Soldiers are obligated and should be fully trained to know the international law concerning all their actions, including the proper, humane and legal treatment of all prisoners. The complete soldier should and would be ashamed to use the excuse of being a child, or of "just following orders."

Would you want to live in a country where it was any other way?

Donna Barr, US Army 1970-1973, Clallam Bay, WA

America the Accountable

Editor, Eat the State!:

I made a sign that reads, "United States: 21st Century Nazis," because:

After the horrific pictures of tortured Iraqi prisoners were made public on April 28th, 2004, US military officials said there were more photographs and a videotape showing beatings and sexually sadistic atrocities (Seymour M. Hersh, May 17th, 2004, New Yorker Magazine). Since 2001, Amnesty International and the International Red Cross have been reporting that US torture techniques were being used on prisoners at Guantanamo Bay, and prisons inside Afghanistan and Iraq.

You can not torture accurate information out of people who don't have it. Coalition intelligence estimates 70-90% of prisoners detained in Iraq prisons since the war began "had been arrested by mistake" (May 11th, 2004, Los Angeles Times).
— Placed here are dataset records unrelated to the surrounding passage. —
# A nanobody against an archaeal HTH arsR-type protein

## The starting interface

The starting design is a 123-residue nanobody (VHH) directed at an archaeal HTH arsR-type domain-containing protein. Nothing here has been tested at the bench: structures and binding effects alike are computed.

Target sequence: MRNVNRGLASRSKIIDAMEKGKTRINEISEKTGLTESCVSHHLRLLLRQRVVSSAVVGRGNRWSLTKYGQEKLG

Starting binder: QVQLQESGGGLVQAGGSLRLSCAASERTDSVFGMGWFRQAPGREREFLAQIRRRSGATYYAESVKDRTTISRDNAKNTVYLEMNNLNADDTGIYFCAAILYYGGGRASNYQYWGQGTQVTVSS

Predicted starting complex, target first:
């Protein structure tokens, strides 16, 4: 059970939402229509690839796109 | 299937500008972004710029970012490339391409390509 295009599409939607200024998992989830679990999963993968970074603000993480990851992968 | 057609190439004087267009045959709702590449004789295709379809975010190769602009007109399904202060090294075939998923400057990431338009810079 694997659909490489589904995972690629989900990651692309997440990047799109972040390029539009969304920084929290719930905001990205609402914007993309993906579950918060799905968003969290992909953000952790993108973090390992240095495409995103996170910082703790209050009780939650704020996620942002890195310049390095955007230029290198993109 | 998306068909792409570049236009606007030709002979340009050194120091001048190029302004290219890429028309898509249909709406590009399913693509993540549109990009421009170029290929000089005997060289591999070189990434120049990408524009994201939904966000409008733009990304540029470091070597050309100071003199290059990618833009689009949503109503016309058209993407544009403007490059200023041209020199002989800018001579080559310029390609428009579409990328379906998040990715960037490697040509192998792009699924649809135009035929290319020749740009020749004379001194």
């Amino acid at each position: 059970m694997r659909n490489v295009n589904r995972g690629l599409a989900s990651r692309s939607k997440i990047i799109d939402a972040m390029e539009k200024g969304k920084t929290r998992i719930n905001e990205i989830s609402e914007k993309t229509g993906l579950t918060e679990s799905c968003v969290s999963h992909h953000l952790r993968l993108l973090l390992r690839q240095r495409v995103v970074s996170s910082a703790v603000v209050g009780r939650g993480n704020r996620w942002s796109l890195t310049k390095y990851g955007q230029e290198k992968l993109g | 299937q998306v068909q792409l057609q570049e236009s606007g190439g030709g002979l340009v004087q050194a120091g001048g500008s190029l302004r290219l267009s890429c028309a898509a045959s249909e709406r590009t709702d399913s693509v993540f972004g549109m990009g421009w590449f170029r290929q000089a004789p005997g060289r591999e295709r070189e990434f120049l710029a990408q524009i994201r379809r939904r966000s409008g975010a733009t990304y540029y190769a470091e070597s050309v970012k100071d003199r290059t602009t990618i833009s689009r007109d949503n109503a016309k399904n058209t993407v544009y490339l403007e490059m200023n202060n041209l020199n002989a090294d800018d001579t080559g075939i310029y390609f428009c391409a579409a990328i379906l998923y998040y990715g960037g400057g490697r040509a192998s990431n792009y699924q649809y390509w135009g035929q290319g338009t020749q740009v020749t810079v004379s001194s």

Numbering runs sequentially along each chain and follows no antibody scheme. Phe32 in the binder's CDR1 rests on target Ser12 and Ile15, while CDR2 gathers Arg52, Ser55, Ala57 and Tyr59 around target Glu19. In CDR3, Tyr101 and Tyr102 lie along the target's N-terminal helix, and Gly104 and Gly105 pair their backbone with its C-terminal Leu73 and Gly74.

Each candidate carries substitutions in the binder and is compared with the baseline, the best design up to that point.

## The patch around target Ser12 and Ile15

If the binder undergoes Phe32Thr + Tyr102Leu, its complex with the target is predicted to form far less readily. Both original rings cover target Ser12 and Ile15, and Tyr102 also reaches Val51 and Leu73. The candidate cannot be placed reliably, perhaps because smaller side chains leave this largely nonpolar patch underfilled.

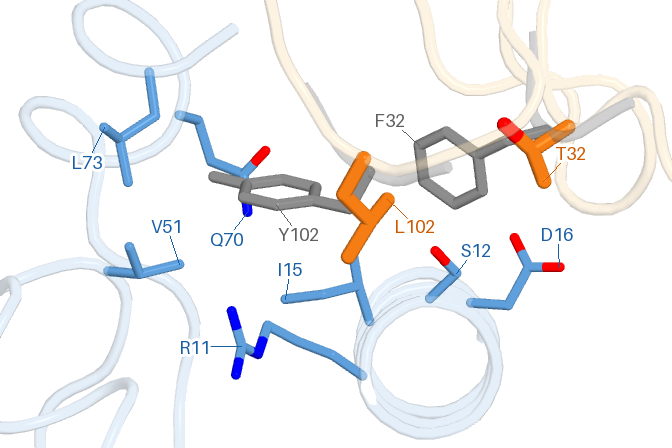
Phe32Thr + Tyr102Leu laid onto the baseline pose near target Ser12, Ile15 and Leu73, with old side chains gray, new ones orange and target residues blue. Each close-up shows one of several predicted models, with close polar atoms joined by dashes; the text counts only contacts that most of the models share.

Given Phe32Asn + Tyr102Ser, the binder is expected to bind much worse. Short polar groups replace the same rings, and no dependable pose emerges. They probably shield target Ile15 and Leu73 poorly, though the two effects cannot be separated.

"The day the world learned that American soldiers had tortured Iraqi prisoners belongs high on the list of the worst things that ever happened to our country. It's a black mark that will be in the history books in a hundred languages, for as long as there are history books." (Andy Rooney, May 23, 2004, 60 Minutes)

I was holding my sign, in front of the Federal Building in Bellingham, Washington, during the weekly Friday Peace Vigil. As I stood there, a young white male rolled down the window of his car, screamed obscenities at me, and drove off. This young man displayed the same fear, ignorance, and arrogance that have allowed the Bush Administration (Bush, Cheney, and Rumsfeld, who never fought in a war) to lead us into this moral degradation.
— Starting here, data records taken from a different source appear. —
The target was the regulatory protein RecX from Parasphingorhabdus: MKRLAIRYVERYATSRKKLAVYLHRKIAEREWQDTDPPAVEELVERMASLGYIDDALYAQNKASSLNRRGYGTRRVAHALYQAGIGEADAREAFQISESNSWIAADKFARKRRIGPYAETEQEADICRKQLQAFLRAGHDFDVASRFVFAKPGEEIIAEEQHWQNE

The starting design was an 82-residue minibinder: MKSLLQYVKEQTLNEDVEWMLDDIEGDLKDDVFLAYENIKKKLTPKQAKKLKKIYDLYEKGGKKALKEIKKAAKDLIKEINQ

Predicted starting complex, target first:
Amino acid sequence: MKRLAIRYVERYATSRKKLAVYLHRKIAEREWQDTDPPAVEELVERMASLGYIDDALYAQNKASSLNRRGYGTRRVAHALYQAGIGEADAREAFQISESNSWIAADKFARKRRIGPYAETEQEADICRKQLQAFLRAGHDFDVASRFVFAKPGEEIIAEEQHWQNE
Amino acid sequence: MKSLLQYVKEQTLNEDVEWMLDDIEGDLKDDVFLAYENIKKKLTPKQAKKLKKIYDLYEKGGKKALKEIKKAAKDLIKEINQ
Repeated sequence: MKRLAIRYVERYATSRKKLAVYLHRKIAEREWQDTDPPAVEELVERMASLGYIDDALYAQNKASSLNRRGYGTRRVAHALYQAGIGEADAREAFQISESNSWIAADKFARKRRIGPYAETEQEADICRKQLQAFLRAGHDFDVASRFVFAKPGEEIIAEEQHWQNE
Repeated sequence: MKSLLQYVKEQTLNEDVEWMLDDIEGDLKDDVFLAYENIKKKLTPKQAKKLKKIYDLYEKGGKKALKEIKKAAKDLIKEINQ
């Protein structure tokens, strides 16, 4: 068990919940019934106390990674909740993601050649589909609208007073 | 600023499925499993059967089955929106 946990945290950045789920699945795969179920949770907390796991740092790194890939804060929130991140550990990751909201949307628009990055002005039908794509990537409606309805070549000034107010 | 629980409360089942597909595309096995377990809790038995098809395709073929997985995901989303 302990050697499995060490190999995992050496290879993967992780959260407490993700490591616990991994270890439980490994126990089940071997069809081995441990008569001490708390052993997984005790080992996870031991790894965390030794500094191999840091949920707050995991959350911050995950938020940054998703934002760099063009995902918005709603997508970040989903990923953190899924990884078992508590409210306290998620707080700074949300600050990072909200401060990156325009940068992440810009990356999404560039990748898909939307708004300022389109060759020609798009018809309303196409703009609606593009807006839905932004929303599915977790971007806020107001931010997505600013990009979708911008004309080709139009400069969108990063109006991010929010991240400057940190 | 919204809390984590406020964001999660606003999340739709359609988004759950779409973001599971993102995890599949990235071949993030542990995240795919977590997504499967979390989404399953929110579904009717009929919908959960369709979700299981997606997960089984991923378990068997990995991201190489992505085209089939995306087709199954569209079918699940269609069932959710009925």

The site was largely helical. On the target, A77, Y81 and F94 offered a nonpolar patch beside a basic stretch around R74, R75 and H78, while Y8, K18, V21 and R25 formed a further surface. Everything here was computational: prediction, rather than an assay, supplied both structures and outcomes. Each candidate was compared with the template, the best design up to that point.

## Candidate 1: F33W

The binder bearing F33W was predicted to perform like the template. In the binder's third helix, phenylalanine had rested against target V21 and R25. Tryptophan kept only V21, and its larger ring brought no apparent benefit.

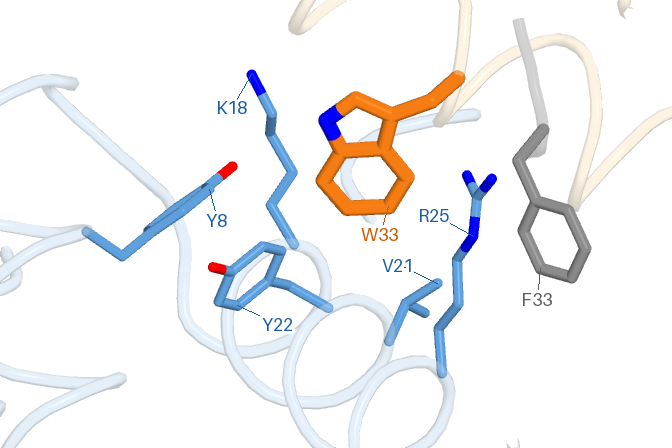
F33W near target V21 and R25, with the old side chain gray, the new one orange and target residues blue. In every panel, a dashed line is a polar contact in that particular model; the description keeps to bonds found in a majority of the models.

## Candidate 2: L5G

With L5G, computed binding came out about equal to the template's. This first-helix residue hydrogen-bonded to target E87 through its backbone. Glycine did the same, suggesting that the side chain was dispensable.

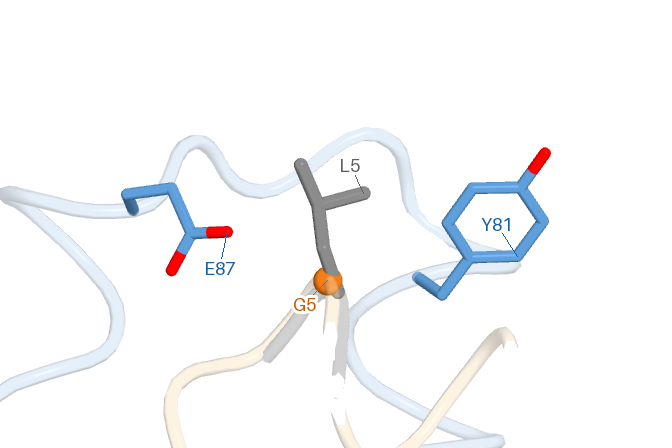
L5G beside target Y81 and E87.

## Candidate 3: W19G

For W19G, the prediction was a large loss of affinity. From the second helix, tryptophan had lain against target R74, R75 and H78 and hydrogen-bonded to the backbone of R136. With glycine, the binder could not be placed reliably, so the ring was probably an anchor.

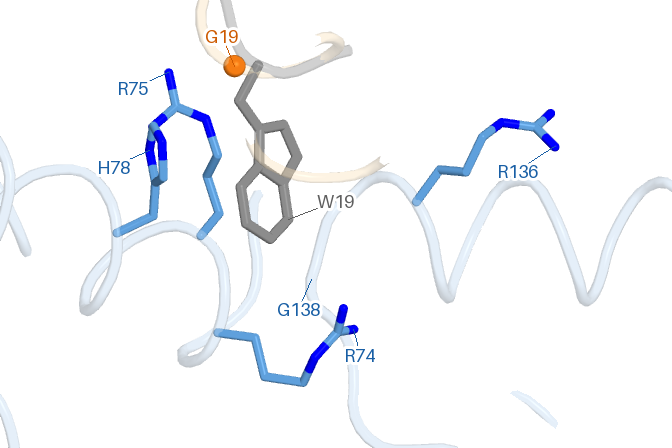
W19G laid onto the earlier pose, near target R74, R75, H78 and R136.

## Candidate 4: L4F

There is no redemption in denial. We must hold ourselves accountable, and make reparations to appease our shame and regain our humanity.

Dissent is not treason!

Judith A. Laws, Bellingham, WA

Why Nader?

Not long after al Quaida flew jets into The World Trade Center and The Pentagon, "understanding, tolerant progressives" were pontificating, "Instead of hating the Muslim world, we should be asking 'Why do they hate us?'"

Analogously, progressives, instead of writing vitriolic missives about Ralph Nader's candidacy, imploring him to give up the ghost, telling him that his candidacy may well mean another four years of the delusional George W. Bush and his band of imperialists, should be asking why the polls show that 7% of the voters interviewed prefer him over John Kerry.

Surely, one couldn't make the case that those polled really want another four years of a Bush theocracy. Surely, one couldn't, in one's wildest dreams, think that those polled support Bush's push toward world hegemony.

So, if John Kerry is a progressive and worthy of the votes of 7% of those who surely consider themselves progressives and would never "spoil" the chance of putting a true progressive in The White House, then why are they taking the chance of doing just that?

7% of those polled are the messengers and Kerry and his supporters are ignoring the message. And, yes, they are using their keyboards and airways to shoot the messengers.